Sauveteur en mer à bord du Meloni : « Le gouvernement italien mène une guerre contre les migrants »

taz : Madame Banck, il y a près de deux semaines, le navire de sauvetage civil « Nadir », à bord duquel vous naviguez actuellement, a été immobilisé par les garde-côtes italiens. Le « Nadir » est interdit de navigation pendant 20 jours et encourt une amende pouvant aller jusqu’à 10 000 euros. Comment cette immobilisation a-t-elle eu lieu ?
Marie Banck : Nous venions de secourir 112 personnes d’une embarcation en bois hors d’état de naviguer.
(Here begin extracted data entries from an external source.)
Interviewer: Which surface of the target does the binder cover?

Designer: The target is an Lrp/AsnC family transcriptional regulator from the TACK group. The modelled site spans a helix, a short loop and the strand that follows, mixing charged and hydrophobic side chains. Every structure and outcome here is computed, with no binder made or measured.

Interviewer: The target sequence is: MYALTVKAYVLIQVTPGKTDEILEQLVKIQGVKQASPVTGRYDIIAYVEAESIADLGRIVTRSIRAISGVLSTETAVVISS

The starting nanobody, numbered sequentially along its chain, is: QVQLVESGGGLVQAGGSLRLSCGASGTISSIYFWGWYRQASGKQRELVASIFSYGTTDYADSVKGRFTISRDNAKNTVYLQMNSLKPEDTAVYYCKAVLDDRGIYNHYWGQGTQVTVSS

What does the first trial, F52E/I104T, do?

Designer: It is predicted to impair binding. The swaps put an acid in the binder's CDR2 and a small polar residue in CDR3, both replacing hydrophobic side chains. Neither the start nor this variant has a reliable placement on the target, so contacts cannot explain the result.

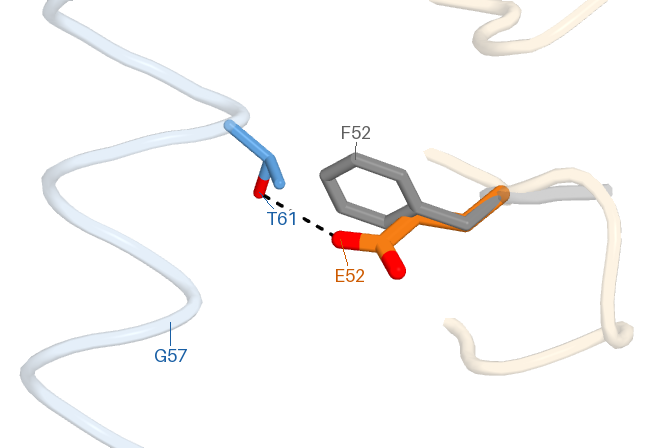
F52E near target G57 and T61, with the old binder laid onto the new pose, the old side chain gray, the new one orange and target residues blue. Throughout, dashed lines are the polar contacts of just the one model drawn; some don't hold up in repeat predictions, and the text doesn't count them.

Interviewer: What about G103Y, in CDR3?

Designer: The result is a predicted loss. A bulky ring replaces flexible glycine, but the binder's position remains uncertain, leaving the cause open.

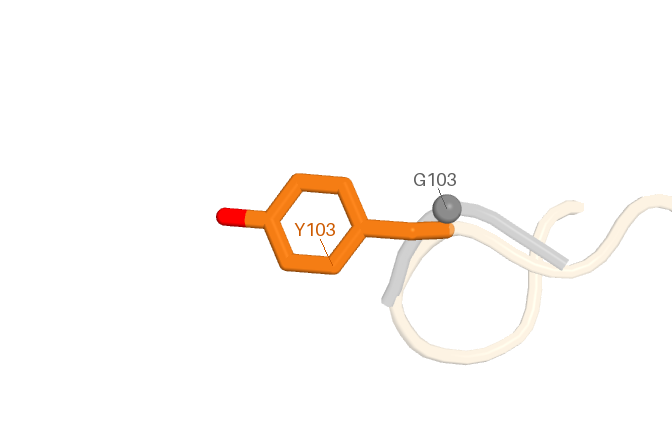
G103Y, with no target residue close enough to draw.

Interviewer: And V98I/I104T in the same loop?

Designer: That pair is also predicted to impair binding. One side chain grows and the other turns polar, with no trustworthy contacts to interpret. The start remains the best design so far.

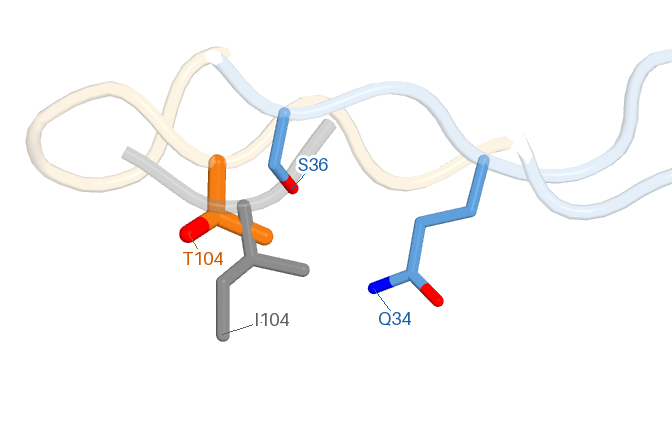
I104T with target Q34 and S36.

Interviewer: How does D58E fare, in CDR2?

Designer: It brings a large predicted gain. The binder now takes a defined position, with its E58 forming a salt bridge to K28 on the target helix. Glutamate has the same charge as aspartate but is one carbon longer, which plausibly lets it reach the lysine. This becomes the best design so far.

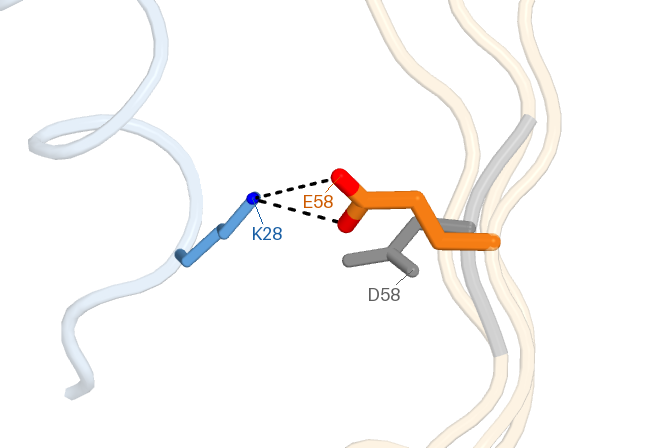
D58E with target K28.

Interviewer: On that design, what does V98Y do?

Nombre d’entre elles étaient déshydratées, avaient le mal de mer et avaient besoin de soins médicaux. Les garde-côtes italiens nous ont alors donné l’ordre écrit de nous diriger vers le port de Lampedusa. Après plusieurs heures de navigation vers Lampedusa, les autorités nous ont demandé par radio de confier les personnes les plus vulnérables à un navire des garde-côtes. Nous devions emmener les autres vers un autre port, à 22 heures de route, en Sicile. Nous avions de sérieuses inquiétudes en matière de sécurité.
taz : Lesquels ?
Banck : Compte tenu de l’état de la mer et de l’encombrement des ponts, il aurait été dangereux de passer d’un navire à l’autre, surtout pour les personnes déjà affaiblies. Dans le pire des cas, on aurait pu tomber à l’eau ou se retrouver coincé entre les deux embarcations. De plus, le transfert aurait séparé les familles. Nous avons fait part de ces inquiétudes aux garde-côtes.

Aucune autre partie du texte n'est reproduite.